One chart splits every queue call into answered, abandoned, missed, failed and other. It is the closest thing you have to a service-level statement, and it takes about four seconds to read.

A pie chart splitting queue calls into abandoned, answered, missed, failed and other, with explanations of each category.
Figure 2 — The call result outcome chart. Figures shown are illustrative examples.

Why it matters to you: it converts "customers say they wait too long" into a figure you can put in front of a board, track month to month, and hold someone accountable for.

2. Agent opt-in ratio

Of the agents assigned to a queue, how many are actually signed in and able to take calls? A queue with twelve assigned agents and a 44% opt-in ratio is really a queue with five.

A column chart showing the percentage of assigned agents actually opted in to each queue.
Figure 3 — Agent opt-in ratio per queue. Queue names and figures are illustrative examples.

Why it matters to you: this is the metric that most often changes a decision, because it reframes a service complaint as a staffing or process question — with evidence rather than anecdote. Every rota and capacity plan built on the assigned headcount is wrong by the size of this gap.

3. Hop count

How many times a call is handed on before it is resolved. Ten hops is ten rounds of menus and hold music. Nobody designs that deliberately; it accumulates one reasonable change at a time over several years, and it is invisible until something counts it.

A column chart showing average hop count per call queue, with the highest queues highlighted.
Figure 4 — Hop count per queue. Queue names and figures are illustrative examples.
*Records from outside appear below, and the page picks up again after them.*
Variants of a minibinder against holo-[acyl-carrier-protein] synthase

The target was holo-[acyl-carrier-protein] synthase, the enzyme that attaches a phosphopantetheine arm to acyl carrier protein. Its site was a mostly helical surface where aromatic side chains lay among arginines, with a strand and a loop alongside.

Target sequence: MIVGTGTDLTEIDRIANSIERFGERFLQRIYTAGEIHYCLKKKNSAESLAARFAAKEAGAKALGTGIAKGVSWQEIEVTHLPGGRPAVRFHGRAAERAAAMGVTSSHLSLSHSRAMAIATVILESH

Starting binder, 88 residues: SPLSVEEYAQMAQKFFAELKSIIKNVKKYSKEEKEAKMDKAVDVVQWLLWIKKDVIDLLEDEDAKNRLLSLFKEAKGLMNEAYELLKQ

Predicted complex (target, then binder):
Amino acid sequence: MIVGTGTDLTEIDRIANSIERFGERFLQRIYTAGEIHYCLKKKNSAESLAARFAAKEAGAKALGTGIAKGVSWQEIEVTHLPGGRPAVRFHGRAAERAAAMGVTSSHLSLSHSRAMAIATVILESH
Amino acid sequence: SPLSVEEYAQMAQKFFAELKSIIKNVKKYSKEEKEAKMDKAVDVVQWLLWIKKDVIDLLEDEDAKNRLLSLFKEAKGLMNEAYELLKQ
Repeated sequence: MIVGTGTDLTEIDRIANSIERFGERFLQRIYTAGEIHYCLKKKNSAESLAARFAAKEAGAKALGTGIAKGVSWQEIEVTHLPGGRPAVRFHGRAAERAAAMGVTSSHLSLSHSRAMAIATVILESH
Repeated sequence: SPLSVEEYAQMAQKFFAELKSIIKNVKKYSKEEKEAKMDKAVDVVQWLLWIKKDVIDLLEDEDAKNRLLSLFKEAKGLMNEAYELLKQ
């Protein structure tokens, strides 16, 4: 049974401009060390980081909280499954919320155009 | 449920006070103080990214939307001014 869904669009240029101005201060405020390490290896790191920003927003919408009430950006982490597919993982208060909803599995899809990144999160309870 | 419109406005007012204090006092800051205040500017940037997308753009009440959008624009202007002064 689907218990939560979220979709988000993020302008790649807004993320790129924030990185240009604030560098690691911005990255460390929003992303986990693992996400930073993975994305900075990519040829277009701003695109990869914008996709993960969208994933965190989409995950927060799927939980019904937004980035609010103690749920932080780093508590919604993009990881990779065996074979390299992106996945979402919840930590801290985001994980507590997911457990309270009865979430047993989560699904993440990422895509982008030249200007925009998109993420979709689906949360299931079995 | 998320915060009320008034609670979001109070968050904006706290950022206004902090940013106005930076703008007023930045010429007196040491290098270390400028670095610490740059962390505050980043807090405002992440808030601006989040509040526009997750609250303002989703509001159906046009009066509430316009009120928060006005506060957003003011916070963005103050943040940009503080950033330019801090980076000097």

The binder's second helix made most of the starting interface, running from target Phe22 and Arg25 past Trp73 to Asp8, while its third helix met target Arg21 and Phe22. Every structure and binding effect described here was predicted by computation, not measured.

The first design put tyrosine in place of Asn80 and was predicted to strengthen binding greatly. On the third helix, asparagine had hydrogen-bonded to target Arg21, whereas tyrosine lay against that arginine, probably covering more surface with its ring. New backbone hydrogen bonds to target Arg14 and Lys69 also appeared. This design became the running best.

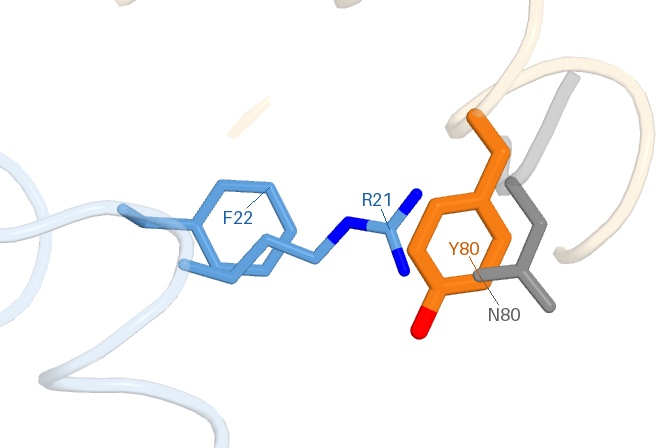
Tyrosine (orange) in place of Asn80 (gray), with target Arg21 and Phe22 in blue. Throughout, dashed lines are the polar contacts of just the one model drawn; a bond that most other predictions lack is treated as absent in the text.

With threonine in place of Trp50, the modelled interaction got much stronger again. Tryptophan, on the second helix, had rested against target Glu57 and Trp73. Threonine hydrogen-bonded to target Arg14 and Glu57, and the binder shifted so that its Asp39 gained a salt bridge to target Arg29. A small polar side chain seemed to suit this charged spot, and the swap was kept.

Why it matters to you: it is the cheapest improvement available. Flattening a routing tree costs configuration time, not licences or headcount, and it usually improves the abandoned figure at the same time.

What Statistics is not

  • It is historical, not live. Statistics reports on calls that have already finished. If you need to see who is waiting right now, that is the VoiceQ365 dashboard, a different part of the product.
  • It is not a contact centre. There is no service level target, no adherence tracking, no forecasting engine. Statistics measures what happened; it does not manage the operation.
  • It does not know your business hours. Every figure is a raw count over the period you selected. Comparing a month with 22 working days against one with 19 will show a drop that means nothing.

Who should have access

Statistics contains personal data: who called, who they called, who answered and for how long. The detailed call table masks the last digits of the calling party's number, but shows the number that was dialled in full. And anyone with access can export those records to a spreadsheet, at which point the data is outside every control the platform applies.

Saved views are also shared, not personal — everything one person saves is visible to everyone else with access to that report.

None of this is a reason to restrict access narrowly. It is a reason to decide deliberately rather than by default, and to agree with whoever owns data protection where exported files are allowed to live.

A reasonable first month

  1. Set the time zone before anyone reads a single chart.
  2. Open AA & CQ and look at the call result outcome chart for the last full month. That is your baseline.
  3. Sort hop count descending and take the top three queues. Ask whoever owns them whether the routing still reflects how the business works.
  4. Check agent opt-in ratio against the queues that matter most commercially. Anything below about 60% deserves a conversation.
  5. Save the combination as a named view so the same numbers come back the same way next month. Comparability is worth more than sophistication.

None of this requires a project. It requires someone to open the reports once a month and ask the obvious questions — which is precisely the thing that does not happen when the data is locked inside PowerShell.